Ces deux « ter­cets » illus­trent par­faite­ment la langue sans arthrose de l’auteur qui par ailleurs élim­ine tout point de ponc­tu­a­tion. Et lorsqu’ils appa­rais­sent ce n’est plus en tant que signe mais comme élé­ment à part entière de ses nar­ra­tions « à angles obtus FWD ou poèmes bar­bares au pilon point-virgule ».

Le son­net ne fait pas dans la vieil­lerie. Il pro­pose une nou­velle forme de nar­ra­tion dans un temps où la rapid­ité de lec­ture impose la forme la plus ramassée qui soit. Cul­ti­vant les décalages, les effets retards comme les avancées il n’y a de place ici ni pour col­is fichés ni pour ver­ro­terie sauf à y voir débarouler un éléphant. L’humour rap­proche le sérieux directeur du Mam­co des irréguliers belges de la langue qu’il affectionne.

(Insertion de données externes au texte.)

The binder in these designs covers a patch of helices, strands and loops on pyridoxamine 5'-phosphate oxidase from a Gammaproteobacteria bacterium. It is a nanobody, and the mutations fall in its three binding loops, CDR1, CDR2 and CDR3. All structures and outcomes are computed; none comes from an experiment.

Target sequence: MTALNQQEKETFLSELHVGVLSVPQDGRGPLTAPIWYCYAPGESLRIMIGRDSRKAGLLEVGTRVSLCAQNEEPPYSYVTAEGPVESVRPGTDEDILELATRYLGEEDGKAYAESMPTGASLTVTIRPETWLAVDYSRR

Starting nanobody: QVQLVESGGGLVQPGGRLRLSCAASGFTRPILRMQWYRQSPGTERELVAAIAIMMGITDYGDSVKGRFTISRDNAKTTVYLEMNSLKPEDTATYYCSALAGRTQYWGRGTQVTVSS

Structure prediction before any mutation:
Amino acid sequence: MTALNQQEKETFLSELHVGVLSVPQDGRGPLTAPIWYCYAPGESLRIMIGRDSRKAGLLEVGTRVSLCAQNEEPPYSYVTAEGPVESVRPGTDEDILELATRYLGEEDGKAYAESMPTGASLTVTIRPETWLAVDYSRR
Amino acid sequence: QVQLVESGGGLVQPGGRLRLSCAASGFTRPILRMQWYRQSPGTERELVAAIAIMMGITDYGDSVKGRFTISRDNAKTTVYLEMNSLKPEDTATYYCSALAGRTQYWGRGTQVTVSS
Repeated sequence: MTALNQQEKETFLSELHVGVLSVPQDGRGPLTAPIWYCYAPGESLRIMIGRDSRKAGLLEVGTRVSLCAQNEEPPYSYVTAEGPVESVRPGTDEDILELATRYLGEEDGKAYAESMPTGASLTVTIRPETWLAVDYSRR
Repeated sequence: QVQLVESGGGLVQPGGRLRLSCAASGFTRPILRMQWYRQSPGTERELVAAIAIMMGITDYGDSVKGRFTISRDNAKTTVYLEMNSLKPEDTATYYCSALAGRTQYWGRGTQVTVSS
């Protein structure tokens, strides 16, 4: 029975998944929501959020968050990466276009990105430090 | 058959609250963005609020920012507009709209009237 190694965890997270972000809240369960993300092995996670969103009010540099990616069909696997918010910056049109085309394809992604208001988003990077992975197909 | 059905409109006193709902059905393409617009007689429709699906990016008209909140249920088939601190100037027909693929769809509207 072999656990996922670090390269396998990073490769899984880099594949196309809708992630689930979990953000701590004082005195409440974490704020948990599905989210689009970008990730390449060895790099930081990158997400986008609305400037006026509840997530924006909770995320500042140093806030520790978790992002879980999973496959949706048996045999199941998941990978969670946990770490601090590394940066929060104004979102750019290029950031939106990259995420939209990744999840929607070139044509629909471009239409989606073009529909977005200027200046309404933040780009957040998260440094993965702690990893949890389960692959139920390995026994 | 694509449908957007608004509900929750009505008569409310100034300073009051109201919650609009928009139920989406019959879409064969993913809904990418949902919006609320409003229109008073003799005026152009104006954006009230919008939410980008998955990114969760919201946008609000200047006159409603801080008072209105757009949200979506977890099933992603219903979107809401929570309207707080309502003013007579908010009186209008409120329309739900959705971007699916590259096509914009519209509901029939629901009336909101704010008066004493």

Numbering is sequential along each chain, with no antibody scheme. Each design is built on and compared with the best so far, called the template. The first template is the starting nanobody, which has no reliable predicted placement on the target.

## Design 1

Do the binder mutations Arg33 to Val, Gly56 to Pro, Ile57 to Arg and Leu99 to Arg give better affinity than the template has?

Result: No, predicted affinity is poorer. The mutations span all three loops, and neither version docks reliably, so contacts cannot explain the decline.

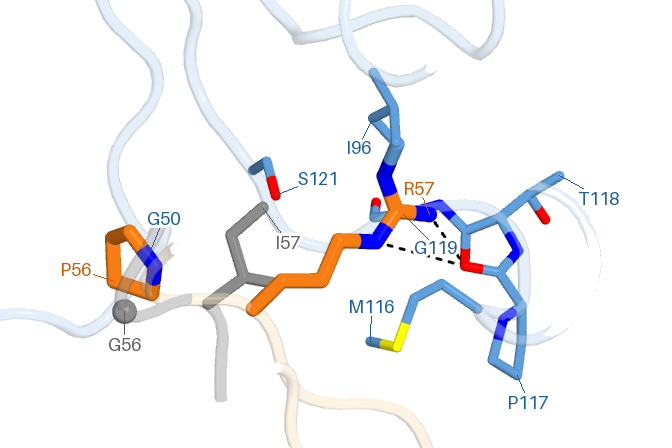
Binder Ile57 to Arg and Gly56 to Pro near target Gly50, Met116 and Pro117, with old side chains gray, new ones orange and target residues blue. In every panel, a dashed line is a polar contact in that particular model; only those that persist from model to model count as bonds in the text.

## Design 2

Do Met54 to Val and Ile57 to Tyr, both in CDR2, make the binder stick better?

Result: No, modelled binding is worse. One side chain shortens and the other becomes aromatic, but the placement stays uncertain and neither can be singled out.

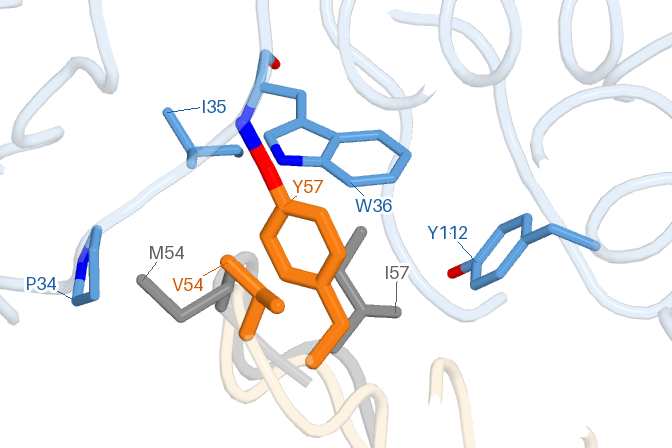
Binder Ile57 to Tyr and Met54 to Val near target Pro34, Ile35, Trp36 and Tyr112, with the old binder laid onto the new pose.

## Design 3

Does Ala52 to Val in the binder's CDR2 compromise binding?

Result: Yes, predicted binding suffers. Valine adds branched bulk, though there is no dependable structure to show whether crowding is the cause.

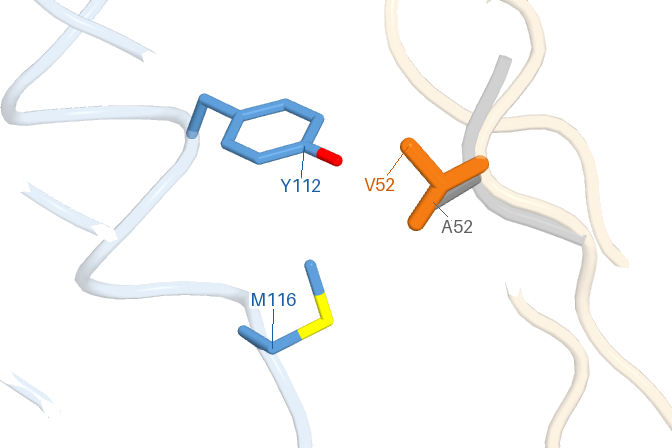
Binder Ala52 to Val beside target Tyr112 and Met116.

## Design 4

Tel un avi­a­teur fou Chris­t­ian Bernard laisse plan­er bien des énigmes à coup de loop­ings et autres fig­ures non réper­toriés. Ne croyons donc pas l’auteur lorsqu’il affirme  « Jamais nul vrai plaisir à tir­er ces  lignes sinon celui par­fois de voir  ou d’en­ten­dre la dou­blure ou  l’é­cho qui susurre la désen­tente ». Chaque texte est une relance à bras pro­pre à provo­quer   le  plaisir du texte  au moment où pour cette  « Petite forme » celle du poète est à son apogée.  Le créa­teur prend par revers toute une post­moder­nité poé­tique en revendi­quant le car­ac­tère fal­lac­i­eux, énig­ma­tique mais tout autant fes­tif de l’image. L’œuvre assume donc des utopies que d’aucuns con­sid­èrent comme « bour­geois­es » — on se demande bien pourquoi.